## WORK TO COMPLETE
Wherever the line with "Heavy-chain G110P with" sits in the listing below, transcribe from it up to and including the line with "Heavy-chain V104D changes", exactly, and leave the remaining lines out.

-------------------------

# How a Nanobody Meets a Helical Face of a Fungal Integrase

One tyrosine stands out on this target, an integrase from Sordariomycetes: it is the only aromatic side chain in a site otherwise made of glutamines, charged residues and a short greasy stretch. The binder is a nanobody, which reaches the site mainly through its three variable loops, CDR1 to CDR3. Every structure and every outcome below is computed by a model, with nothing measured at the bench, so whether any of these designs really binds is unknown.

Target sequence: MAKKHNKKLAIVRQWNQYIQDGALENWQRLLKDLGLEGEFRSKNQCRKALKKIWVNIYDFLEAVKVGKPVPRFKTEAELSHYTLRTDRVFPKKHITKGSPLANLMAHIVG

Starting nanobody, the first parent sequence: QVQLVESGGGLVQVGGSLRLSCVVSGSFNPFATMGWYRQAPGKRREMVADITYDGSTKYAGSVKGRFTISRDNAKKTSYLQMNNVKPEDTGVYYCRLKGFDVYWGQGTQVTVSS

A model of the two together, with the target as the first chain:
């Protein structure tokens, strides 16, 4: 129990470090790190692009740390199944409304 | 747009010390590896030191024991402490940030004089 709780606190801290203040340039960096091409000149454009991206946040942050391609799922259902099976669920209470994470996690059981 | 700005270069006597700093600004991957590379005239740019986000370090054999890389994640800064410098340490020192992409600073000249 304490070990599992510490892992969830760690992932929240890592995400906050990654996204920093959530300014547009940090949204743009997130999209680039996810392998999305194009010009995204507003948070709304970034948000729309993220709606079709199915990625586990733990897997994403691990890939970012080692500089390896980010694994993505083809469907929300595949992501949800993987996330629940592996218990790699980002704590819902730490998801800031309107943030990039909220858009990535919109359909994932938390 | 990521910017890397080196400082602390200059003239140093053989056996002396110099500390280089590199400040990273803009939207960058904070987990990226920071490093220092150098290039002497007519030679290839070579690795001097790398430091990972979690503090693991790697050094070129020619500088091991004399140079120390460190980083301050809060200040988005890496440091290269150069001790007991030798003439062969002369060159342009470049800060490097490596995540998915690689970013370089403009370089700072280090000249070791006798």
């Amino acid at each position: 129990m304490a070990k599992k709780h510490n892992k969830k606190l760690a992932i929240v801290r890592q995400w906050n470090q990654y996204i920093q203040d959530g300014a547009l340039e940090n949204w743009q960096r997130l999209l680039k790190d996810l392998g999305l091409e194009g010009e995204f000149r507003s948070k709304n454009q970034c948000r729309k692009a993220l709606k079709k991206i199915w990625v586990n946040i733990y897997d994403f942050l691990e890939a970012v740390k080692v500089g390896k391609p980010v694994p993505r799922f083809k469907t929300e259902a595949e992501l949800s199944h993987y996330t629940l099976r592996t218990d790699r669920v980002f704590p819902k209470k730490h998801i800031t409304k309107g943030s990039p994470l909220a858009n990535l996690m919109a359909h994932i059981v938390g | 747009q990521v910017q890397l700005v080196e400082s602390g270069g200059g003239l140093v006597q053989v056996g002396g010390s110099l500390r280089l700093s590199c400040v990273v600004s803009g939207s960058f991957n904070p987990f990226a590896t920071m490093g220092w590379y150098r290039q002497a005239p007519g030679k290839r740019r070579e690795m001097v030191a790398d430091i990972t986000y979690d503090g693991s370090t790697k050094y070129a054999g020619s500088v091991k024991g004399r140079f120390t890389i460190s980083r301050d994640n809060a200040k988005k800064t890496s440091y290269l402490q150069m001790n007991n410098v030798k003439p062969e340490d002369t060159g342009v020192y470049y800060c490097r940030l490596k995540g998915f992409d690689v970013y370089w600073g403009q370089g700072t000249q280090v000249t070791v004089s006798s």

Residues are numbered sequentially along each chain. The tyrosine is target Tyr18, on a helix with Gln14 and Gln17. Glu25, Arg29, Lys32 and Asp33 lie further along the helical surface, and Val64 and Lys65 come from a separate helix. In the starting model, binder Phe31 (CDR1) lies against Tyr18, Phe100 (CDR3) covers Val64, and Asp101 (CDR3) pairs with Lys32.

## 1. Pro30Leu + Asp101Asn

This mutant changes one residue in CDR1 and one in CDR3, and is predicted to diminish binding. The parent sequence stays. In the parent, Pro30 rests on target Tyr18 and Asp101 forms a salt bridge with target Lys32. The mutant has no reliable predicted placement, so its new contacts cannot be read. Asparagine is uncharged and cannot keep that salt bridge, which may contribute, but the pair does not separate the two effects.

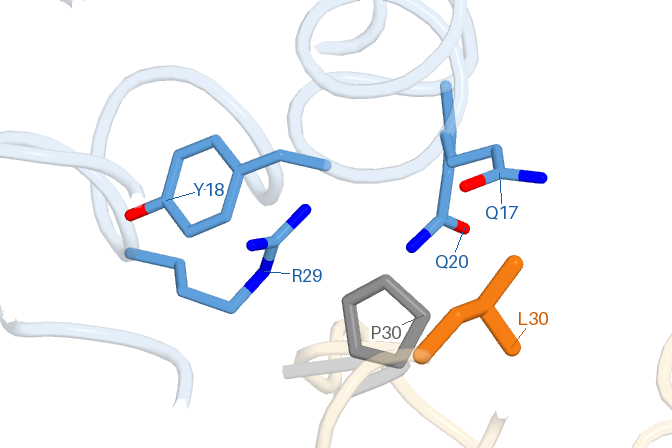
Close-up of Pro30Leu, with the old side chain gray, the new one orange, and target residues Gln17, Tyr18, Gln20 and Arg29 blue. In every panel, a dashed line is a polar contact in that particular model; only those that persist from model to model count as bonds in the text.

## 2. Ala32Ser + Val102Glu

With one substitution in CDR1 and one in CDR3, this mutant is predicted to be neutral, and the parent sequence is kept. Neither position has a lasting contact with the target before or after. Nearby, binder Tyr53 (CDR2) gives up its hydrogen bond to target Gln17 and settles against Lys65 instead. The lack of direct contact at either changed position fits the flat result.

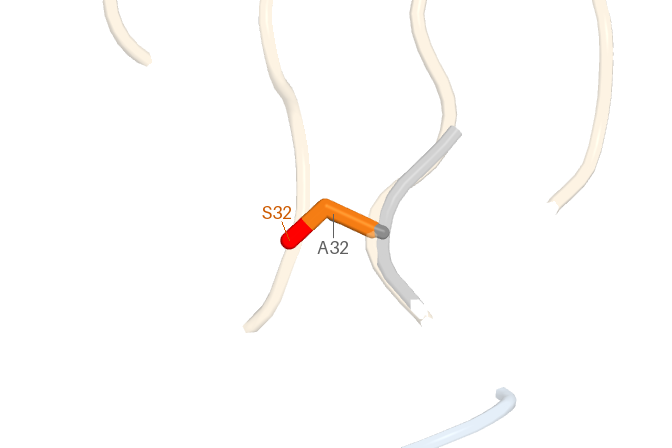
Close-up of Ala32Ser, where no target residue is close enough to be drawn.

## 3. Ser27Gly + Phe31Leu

-------------------------

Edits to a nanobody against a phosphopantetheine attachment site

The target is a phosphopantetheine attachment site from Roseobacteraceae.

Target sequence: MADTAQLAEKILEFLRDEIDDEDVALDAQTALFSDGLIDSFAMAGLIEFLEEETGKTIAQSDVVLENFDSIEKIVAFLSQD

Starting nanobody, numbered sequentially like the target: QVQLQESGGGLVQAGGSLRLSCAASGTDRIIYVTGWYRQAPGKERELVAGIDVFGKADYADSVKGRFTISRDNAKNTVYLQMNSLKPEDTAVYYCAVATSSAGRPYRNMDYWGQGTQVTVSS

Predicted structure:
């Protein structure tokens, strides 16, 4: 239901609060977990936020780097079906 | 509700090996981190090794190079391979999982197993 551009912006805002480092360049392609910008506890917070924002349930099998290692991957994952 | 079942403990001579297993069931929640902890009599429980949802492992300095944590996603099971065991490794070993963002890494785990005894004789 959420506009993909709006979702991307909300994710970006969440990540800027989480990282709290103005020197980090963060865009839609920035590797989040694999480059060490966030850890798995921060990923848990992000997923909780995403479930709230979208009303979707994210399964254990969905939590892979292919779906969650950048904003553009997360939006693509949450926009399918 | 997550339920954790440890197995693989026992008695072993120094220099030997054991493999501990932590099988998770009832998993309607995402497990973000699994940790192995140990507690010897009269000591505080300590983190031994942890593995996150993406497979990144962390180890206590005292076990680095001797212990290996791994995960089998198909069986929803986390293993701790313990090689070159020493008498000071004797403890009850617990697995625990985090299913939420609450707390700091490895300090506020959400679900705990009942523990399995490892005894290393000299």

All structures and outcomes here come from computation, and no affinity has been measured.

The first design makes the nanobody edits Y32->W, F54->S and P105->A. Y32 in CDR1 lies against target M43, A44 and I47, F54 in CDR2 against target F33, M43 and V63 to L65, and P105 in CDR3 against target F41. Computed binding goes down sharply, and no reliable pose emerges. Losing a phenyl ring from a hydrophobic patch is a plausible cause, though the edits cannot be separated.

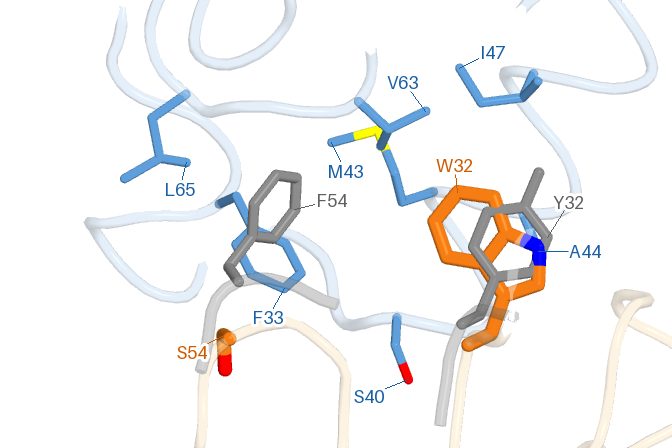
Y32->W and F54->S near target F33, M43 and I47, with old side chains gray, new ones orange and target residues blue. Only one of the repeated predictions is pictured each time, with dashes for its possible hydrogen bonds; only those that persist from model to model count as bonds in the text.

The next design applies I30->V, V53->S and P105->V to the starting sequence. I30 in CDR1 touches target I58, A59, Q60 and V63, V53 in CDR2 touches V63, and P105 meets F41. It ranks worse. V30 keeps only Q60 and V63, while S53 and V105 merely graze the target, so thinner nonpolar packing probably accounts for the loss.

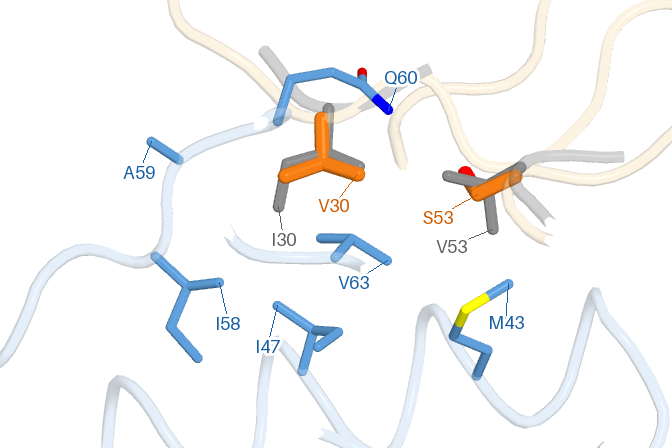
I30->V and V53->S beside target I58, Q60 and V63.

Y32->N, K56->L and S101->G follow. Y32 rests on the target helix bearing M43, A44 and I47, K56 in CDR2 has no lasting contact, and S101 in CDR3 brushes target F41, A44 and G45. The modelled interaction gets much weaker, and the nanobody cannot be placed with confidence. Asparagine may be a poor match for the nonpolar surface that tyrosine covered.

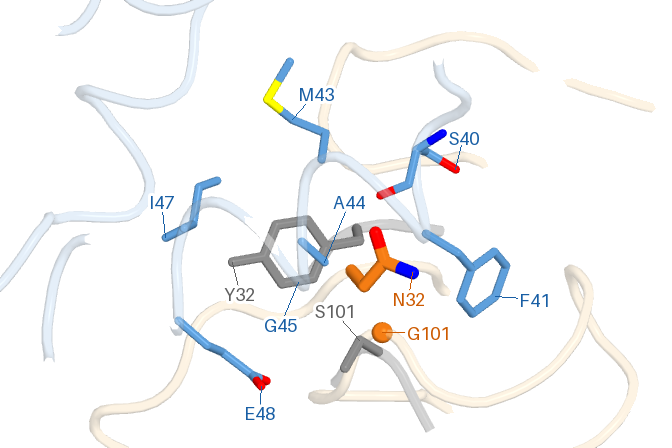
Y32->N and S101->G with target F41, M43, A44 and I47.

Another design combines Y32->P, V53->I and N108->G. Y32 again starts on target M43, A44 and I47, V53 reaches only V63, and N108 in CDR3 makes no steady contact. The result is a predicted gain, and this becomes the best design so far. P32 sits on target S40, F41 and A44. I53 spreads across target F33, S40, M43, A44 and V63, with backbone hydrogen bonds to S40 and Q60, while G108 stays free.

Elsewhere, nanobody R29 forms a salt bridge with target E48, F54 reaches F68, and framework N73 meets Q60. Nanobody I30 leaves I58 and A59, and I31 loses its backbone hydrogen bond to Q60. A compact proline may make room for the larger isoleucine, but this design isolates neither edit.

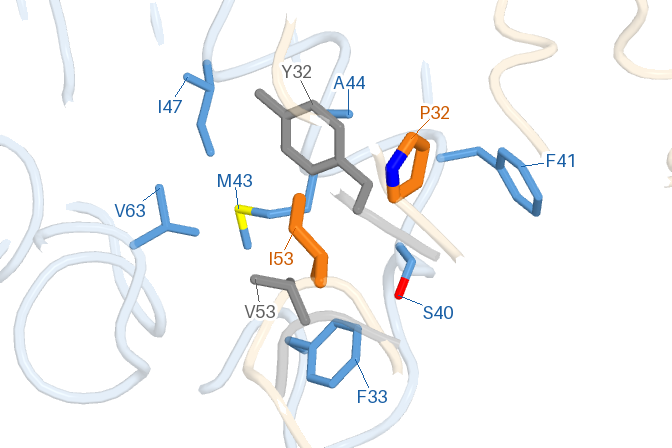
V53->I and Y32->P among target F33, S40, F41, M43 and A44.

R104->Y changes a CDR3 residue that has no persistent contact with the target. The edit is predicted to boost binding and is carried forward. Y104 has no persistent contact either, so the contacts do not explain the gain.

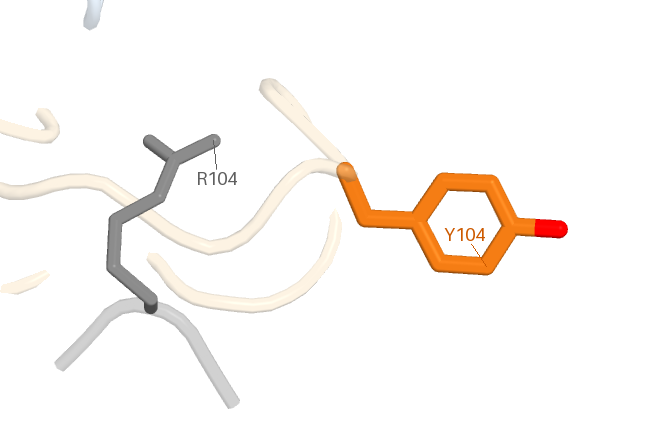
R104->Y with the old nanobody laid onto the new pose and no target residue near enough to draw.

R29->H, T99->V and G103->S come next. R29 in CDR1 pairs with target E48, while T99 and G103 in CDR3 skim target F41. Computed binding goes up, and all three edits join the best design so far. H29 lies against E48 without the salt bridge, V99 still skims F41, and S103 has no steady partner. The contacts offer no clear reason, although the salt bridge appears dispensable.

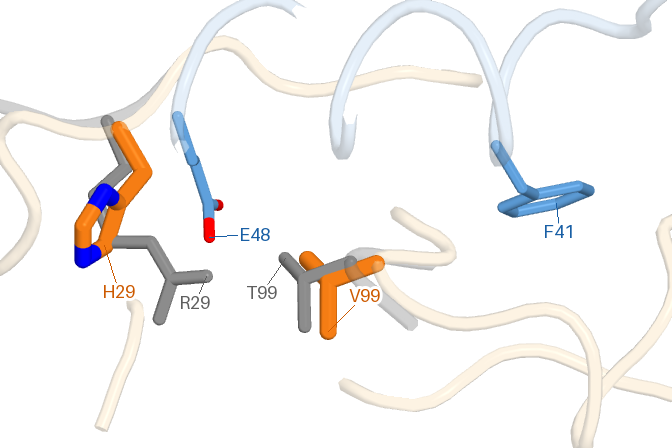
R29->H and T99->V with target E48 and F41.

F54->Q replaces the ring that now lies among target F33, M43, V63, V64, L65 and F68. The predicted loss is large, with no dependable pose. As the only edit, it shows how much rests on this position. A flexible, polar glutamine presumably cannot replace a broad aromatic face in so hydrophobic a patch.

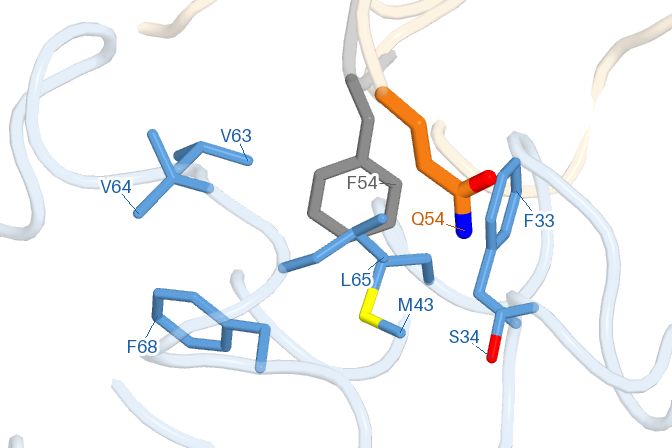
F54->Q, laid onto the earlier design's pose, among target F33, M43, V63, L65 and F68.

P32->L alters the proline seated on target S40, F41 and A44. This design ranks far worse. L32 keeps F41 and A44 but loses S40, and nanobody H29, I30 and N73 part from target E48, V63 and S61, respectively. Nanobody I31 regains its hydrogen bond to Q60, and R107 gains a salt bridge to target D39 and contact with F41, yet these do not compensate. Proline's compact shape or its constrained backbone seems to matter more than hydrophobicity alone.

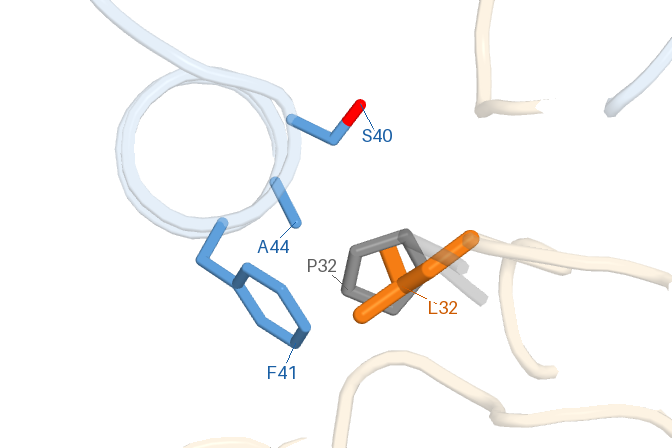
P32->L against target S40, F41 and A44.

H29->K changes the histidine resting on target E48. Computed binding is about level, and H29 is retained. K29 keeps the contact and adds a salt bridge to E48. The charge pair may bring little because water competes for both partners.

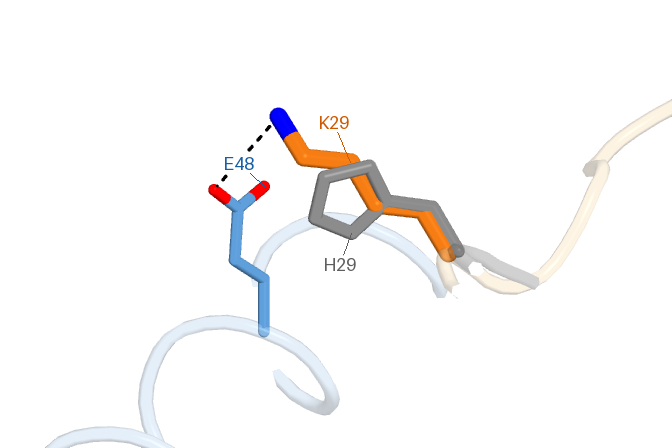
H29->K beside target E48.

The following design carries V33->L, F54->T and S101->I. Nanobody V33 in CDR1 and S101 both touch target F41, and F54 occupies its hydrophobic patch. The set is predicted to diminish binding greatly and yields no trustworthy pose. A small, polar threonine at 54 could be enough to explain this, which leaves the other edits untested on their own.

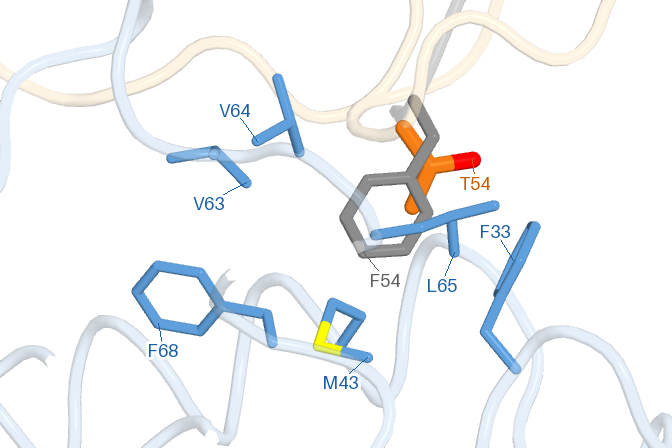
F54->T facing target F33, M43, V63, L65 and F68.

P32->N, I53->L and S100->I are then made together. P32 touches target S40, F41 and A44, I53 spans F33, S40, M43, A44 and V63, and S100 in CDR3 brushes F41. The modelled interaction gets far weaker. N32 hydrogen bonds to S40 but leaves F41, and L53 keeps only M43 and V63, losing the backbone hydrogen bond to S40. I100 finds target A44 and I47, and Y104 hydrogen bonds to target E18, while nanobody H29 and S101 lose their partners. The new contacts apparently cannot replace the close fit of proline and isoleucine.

-------------------------

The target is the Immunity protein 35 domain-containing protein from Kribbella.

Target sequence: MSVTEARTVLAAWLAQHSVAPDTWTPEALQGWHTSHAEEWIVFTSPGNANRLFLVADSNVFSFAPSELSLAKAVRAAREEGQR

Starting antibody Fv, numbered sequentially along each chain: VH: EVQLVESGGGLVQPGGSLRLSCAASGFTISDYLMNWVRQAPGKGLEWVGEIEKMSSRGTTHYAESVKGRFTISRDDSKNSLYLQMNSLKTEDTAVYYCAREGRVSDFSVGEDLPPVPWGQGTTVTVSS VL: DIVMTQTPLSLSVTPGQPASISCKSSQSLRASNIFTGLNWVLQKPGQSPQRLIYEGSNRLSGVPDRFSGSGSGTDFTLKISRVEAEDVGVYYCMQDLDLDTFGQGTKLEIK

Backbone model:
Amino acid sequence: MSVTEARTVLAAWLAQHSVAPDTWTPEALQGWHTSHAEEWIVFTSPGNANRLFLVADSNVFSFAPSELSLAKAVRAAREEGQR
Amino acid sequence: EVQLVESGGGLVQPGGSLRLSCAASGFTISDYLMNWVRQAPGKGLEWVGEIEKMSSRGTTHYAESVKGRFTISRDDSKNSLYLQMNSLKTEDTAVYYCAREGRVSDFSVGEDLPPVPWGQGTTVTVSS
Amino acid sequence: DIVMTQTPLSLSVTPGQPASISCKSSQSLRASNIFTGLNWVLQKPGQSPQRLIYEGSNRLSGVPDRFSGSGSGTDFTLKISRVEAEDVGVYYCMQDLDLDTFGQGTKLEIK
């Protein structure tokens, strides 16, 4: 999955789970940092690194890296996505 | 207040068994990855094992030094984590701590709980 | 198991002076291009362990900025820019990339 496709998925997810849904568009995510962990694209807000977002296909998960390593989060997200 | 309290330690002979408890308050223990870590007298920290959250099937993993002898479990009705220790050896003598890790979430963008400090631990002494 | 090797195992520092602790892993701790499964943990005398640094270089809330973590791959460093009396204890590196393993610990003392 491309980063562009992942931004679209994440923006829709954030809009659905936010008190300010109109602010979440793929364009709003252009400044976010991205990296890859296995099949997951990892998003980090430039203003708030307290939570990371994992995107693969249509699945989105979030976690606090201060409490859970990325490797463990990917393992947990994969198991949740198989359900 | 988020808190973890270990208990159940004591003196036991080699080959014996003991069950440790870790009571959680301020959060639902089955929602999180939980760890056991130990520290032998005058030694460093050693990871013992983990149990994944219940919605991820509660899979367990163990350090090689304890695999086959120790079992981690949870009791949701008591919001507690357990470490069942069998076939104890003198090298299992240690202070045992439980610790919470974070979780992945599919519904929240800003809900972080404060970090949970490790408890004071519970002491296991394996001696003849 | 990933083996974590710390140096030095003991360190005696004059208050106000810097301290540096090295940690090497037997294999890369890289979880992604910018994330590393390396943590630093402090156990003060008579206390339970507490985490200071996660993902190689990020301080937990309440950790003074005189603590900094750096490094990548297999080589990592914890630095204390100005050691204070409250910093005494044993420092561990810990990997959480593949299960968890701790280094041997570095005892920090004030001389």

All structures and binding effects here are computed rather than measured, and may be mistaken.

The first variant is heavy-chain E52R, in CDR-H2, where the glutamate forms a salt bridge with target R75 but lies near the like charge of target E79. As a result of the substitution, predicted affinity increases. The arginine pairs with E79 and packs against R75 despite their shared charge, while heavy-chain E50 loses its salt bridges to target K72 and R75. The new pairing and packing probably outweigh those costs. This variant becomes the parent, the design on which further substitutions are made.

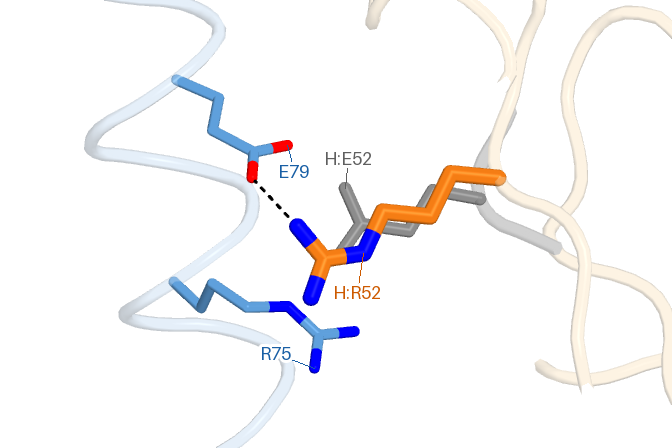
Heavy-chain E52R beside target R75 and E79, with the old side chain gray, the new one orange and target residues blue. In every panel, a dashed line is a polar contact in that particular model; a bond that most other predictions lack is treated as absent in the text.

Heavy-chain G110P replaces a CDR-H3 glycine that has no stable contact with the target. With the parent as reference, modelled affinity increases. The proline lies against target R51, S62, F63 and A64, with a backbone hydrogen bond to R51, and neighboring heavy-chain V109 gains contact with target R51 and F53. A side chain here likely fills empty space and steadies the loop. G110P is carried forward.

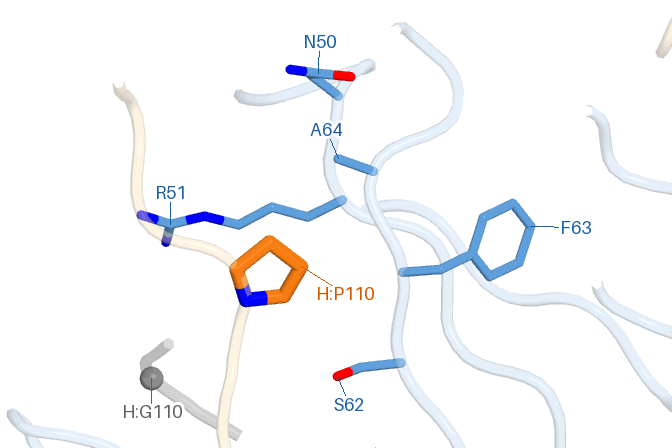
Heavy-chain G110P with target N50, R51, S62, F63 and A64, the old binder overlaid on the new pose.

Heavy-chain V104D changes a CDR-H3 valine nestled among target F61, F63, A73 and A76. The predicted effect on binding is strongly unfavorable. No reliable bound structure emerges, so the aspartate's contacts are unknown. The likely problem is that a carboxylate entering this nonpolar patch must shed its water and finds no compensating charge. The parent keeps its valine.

-------------------------

## FINISHED TASK
Heavy-chain G110P with target N50, R51, S62, F63 and A64, the old binder overlaid on the new pose.

Heavy-chain V104D changes a CDR-H3 valine nestled among target F61, F63, A73 and A76. The predicted effect on binding is strongly unfavorable. No reliable bound structure emerges, so the aspartate's contacts are unknown. The likely problem is that a carboxylate entering this nonpolar patch must shed its water and finds no compensating charge. The parent keeps its valine.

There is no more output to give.